To its credit, the EU reacted quickly to the Ukraine crisis of 2014 by allocating generous funding for macro-economic stabilization. Since then, the EU has mobilized 3.4 billion euros (over $4.2 billion) through three packages of macro-finance assistance (MFA) for Ukraine, of which 600 million euros are still on hold. This is the largest MFA the EU has ever provided to a non-EU country. An additional 2 billion euros in MFA was promised during the Eastern Partnership Summit in December 2017, which would increase the overall assistance framework to 15 billion euros (see table 1).
The EU’s MFA is supposed to be aligned with the IMF’s program, but the union has not been as firm as the IMF in enforcing conditionality. No disbursements from the IMF program to Ukraine have been approved since April 2017 because of unmet conditions. But as in 2016, MFA tranches were released in 2017 on the assumption that Ukraine would comply with conditions eventually. Some of the unresolved issues are the creation of an anticorruption court and the raising of gas prices. The EU’s and the IMF’s leverage has been somewhat reduced since Kiev’s macroeconomic fundamentals have stabilized and its ability to borrow from financial markets has been restored. Nonetheless, Western financial backing remains crucial to guarantee stability ahead of the election year.

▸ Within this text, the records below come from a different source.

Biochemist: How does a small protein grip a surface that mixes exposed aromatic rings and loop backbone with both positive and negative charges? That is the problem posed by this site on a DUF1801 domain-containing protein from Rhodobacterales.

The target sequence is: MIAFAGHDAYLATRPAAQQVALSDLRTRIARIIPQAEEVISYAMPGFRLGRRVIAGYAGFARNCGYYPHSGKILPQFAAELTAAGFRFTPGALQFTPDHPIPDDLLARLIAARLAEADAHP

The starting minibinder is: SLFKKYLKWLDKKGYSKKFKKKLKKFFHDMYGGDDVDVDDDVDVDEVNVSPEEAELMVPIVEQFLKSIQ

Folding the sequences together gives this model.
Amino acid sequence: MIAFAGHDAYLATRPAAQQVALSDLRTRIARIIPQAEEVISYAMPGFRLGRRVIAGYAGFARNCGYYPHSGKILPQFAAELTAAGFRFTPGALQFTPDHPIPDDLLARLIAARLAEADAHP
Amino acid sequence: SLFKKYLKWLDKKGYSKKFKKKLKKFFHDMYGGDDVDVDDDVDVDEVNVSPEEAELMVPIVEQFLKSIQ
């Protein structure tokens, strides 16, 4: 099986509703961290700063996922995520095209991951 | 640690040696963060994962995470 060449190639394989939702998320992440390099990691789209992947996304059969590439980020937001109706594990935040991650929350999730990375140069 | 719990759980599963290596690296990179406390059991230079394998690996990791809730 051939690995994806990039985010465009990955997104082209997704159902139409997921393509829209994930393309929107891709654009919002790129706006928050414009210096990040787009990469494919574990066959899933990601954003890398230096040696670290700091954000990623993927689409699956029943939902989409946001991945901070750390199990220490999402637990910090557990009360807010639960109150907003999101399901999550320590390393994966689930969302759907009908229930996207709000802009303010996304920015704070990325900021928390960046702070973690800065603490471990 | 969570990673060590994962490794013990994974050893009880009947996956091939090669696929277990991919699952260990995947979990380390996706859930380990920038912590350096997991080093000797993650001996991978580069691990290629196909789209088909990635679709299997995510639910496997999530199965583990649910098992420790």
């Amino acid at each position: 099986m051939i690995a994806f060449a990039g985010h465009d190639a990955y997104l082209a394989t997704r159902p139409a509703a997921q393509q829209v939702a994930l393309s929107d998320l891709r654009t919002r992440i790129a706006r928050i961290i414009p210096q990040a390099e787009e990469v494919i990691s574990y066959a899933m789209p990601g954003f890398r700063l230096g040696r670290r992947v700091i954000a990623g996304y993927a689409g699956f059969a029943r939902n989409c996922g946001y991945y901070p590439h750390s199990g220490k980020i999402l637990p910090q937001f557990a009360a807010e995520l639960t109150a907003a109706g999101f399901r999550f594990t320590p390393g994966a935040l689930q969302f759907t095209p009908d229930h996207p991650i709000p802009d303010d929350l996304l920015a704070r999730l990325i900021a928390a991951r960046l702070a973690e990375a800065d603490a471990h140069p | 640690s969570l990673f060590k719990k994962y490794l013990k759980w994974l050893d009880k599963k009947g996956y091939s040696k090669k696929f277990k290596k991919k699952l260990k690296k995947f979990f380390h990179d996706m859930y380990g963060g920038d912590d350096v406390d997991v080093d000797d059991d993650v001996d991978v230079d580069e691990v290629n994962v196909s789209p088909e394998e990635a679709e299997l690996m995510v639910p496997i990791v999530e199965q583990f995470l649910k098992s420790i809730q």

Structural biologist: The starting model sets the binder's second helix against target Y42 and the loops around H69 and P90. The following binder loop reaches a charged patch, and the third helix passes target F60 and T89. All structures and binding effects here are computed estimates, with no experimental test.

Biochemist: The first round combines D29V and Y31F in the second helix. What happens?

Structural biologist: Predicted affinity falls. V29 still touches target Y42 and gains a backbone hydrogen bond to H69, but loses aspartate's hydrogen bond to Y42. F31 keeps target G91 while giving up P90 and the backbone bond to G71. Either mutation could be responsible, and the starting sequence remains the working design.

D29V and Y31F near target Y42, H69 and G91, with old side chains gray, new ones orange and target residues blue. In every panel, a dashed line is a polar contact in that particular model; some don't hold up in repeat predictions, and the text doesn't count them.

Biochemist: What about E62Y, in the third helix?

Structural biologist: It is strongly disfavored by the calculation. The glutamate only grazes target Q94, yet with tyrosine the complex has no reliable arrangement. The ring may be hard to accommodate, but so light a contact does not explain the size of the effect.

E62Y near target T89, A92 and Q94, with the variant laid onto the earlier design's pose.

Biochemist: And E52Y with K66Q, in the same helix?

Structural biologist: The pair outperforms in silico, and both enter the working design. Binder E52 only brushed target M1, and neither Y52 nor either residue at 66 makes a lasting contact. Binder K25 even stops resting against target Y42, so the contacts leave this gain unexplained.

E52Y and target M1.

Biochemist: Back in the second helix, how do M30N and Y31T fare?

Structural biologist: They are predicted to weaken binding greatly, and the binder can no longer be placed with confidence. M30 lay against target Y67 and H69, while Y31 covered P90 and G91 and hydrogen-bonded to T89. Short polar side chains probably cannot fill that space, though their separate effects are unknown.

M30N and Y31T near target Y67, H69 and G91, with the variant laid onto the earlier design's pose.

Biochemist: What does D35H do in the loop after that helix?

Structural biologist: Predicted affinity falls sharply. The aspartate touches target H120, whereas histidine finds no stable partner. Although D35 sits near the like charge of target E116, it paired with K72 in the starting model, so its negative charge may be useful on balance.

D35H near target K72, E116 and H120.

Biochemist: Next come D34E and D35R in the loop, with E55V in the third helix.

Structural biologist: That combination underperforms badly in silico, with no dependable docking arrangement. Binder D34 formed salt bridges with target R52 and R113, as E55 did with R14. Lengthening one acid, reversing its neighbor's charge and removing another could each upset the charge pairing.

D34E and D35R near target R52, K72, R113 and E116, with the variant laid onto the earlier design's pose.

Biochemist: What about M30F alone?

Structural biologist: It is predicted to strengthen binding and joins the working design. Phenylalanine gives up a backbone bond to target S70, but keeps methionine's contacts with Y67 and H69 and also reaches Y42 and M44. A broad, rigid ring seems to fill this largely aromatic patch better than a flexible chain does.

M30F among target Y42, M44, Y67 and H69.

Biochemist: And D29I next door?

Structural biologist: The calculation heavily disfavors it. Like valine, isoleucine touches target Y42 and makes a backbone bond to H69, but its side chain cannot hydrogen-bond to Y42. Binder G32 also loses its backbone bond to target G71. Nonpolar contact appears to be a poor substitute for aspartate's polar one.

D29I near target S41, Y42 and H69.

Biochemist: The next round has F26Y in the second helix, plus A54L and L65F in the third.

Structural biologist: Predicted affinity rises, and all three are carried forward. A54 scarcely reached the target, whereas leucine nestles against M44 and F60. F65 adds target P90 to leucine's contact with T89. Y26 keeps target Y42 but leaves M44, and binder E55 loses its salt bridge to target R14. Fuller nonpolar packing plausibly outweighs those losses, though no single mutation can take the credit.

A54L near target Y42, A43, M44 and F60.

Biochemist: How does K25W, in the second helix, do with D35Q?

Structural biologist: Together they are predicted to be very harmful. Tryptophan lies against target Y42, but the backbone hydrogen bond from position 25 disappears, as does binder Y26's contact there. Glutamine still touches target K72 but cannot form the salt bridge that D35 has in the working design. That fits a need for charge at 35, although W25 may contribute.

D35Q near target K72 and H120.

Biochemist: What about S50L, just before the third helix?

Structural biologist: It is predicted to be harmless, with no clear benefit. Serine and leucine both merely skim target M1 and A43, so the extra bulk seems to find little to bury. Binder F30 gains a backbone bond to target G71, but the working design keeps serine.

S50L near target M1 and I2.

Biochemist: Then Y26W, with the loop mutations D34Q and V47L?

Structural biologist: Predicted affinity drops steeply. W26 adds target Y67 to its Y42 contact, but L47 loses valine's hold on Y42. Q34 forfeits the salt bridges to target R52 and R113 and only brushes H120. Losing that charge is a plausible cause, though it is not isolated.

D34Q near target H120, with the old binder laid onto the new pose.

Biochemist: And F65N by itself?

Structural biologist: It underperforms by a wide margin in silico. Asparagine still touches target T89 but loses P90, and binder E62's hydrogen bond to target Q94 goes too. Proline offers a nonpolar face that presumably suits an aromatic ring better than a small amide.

The EU argues that there is a lack of absorption capacity for its funds. Peter Wagner, head of the Support Group for Ukraine (SGUA), said in an interview that “there are billions of funds which have been committed and signed up to, but which are not implemented for numerous, sometimes bureaucratic, reasons.” He also argued that “enormous private investment” is needed to turn Ukraine around. This raises the question of how, despiteKiev’s efforts, private investors can be persuaded to contribute big sums in the still-turbulent political and economic circumstances. Foreign investors were initially upbeat about the possibilities offered by land reform, but this is a politically sensitive issue and has been postponed.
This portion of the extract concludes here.